--- START ---
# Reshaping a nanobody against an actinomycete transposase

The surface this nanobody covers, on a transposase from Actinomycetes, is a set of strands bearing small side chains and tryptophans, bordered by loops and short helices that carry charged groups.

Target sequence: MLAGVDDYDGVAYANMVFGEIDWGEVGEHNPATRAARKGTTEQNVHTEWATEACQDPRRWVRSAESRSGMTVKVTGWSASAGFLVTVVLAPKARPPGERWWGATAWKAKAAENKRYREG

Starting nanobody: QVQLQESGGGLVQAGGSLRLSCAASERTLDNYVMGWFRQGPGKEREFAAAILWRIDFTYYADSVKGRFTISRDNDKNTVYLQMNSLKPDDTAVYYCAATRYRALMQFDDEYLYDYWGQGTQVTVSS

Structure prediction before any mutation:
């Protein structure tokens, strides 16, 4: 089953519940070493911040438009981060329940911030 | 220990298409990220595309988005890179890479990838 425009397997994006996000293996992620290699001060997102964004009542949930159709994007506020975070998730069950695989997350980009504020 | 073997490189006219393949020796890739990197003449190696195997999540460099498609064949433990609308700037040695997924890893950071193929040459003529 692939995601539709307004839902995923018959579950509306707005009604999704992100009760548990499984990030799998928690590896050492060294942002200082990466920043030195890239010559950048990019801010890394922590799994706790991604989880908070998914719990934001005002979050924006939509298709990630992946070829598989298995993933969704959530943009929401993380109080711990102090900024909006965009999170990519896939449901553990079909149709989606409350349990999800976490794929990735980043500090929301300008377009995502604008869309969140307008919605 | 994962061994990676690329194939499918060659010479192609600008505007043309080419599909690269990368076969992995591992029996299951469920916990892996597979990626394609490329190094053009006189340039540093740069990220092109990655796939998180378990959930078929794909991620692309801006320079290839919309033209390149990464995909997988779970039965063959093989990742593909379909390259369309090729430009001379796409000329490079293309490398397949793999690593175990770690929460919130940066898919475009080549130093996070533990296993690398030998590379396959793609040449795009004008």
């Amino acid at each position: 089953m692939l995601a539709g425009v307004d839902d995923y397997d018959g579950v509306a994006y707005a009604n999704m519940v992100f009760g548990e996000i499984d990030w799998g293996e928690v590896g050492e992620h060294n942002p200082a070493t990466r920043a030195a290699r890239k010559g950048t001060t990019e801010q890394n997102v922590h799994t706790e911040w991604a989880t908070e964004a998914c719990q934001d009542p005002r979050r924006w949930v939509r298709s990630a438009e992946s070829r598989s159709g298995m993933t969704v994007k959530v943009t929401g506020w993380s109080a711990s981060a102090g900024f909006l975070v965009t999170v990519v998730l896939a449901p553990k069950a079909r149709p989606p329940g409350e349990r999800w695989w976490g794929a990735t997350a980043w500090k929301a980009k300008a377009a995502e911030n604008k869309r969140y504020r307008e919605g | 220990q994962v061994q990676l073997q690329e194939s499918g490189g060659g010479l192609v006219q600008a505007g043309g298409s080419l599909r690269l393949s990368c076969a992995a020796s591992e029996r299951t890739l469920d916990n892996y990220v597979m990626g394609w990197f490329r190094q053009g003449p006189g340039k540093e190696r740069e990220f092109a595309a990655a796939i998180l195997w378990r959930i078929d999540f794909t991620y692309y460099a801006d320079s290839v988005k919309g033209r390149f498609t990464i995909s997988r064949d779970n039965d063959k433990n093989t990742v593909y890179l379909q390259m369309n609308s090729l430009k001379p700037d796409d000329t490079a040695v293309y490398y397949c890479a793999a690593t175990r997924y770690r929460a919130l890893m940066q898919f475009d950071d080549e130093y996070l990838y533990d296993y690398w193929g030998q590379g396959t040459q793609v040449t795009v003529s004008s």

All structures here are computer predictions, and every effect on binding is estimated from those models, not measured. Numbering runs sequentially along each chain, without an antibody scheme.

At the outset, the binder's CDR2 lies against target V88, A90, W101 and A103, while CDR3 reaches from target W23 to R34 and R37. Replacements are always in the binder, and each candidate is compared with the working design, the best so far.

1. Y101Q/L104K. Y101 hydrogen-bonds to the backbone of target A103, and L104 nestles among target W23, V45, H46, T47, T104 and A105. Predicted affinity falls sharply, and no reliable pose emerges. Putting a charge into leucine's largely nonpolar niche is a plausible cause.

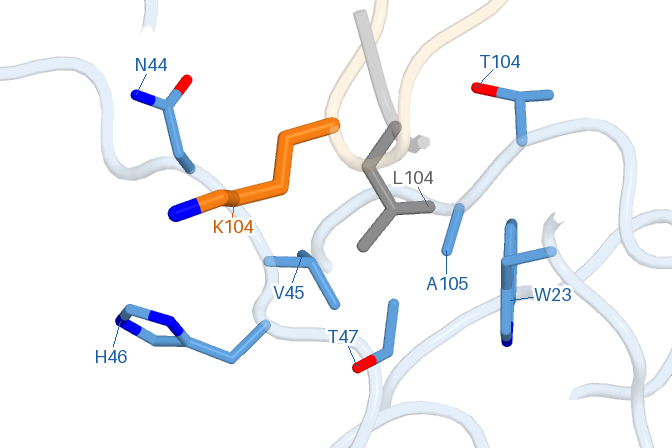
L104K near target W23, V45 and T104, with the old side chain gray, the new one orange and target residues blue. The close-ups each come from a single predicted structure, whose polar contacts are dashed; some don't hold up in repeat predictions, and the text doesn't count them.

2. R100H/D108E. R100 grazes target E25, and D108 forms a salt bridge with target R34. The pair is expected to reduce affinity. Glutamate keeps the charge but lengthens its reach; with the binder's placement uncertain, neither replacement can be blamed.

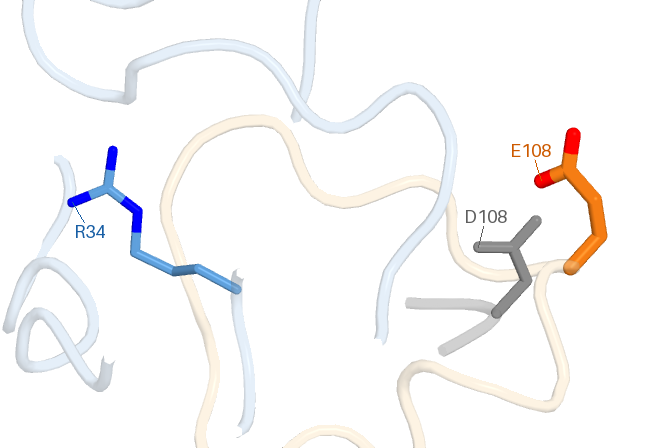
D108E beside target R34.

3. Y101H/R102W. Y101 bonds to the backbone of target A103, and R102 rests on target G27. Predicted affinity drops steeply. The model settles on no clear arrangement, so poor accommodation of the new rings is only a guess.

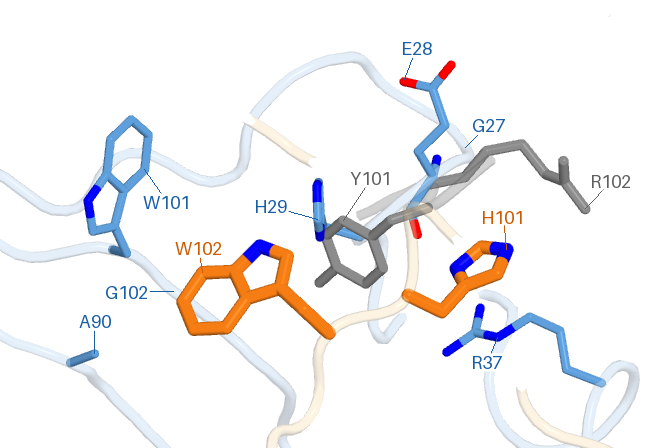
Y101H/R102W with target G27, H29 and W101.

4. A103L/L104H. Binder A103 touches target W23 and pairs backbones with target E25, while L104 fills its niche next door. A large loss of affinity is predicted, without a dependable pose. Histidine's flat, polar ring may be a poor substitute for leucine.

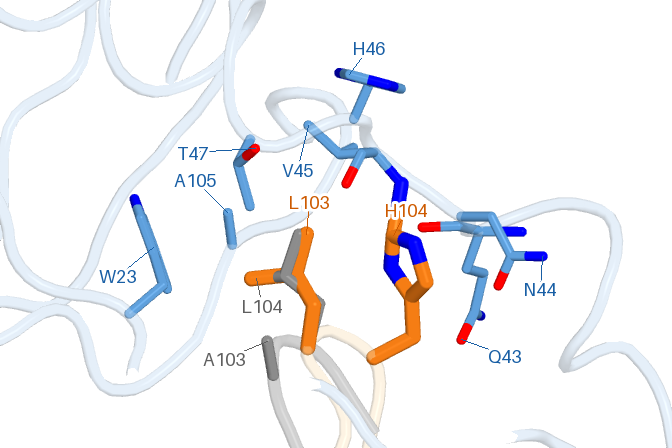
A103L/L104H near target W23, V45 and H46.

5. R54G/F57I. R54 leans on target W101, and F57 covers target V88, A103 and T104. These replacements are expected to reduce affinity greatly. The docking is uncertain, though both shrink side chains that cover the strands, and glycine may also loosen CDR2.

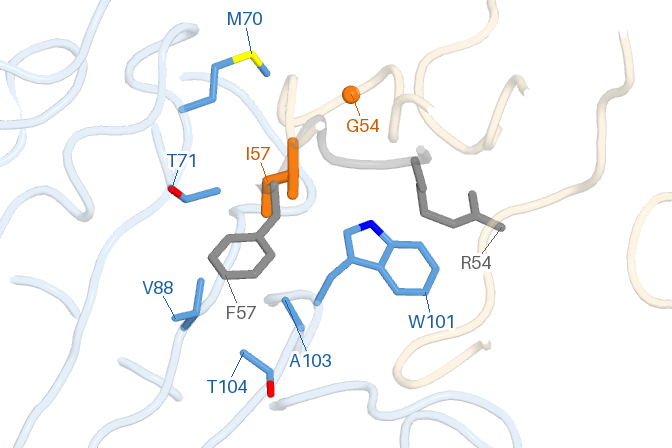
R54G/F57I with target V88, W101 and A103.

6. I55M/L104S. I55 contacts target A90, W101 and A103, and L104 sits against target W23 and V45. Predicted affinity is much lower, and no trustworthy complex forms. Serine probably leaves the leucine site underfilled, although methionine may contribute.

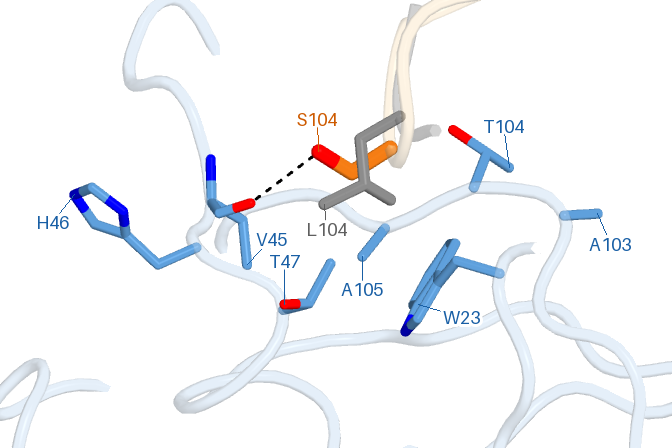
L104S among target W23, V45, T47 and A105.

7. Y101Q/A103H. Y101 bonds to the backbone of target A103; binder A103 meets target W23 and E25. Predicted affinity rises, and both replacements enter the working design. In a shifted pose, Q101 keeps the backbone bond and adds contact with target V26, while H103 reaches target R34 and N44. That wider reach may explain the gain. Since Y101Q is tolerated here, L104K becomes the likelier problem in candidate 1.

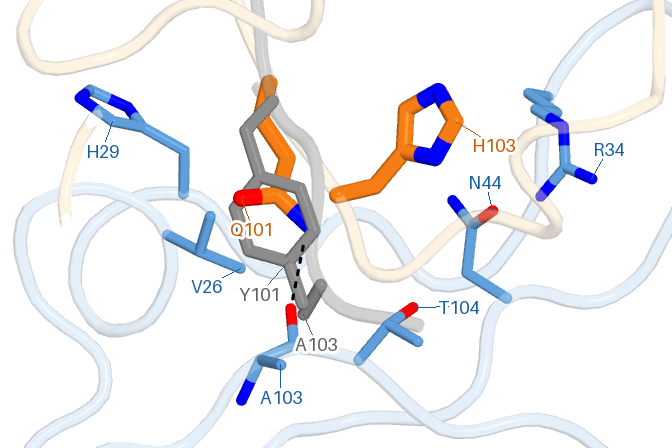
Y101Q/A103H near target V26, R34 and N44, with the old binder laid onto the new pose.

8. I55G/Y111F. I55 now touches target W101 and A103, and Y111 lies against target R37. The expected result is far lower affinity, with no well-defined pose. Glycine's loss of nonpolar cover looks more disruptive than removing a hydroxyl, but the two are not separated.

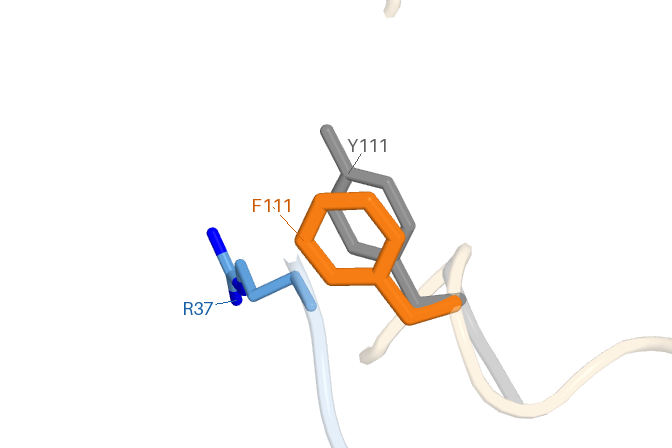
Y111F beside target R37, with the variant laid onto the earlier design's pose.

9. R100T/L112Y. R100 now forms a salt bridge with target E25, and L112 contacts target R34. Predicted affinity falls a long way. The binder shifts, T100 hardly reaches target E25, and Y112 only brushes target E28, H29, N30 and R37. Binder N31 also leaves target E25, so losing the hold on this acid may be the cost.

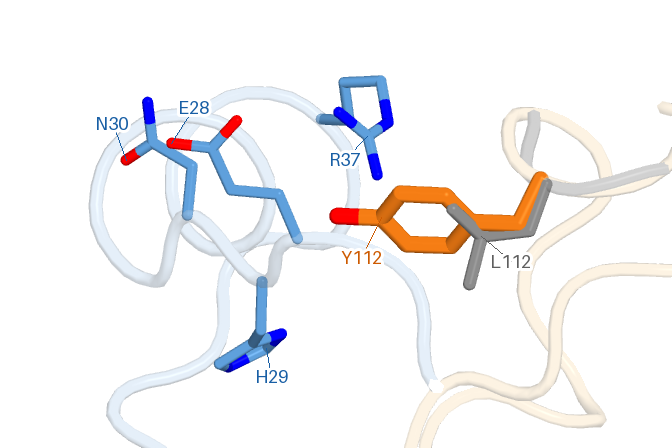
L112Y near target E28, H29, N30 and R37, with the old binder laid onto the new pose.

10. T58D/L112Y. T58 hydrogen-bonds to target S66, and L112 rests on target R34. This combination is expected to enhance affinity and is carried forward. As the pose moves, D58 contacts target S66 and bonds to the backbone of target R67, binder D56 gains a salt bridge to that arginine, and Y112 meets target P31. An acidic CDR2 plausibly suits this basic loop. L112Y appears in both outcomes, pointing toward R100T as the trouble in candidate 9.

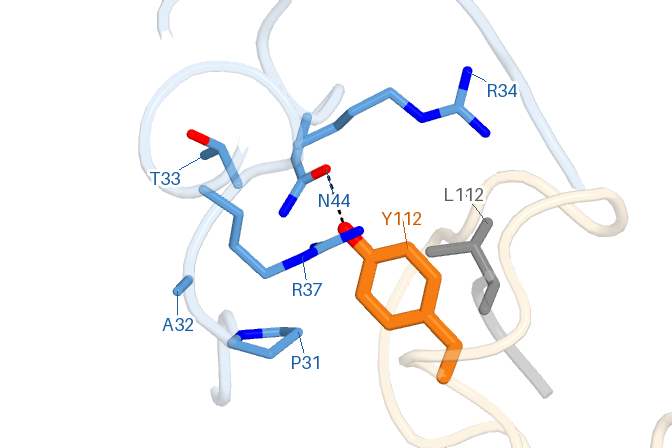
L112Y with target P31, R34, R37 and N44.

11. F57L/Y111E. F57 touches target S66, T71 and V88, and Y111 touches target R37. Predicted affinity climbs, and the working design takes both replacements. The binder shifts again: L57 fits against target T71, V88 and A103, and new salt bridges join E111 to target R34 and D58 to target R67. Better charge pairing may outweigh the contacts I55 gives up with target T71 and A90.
--- END ---
§ **Exercise requirements**:
In the records above, find the lines containing "without" and copy them.

§ **Result**:
All structures here are computer predictions, and every effect on binding is estimated from those models, not measured. Numbering runs sequentially along each chain, without an antibody scheme.
4. A103L/L104H. Binder A103 touches target W23 and pairs backbones with target E25, while L104 fills its niche next door. A large loss of affinity is predicted, without a dependable pose. Histidine's flat, polar ring may be a poor substitute for leucine.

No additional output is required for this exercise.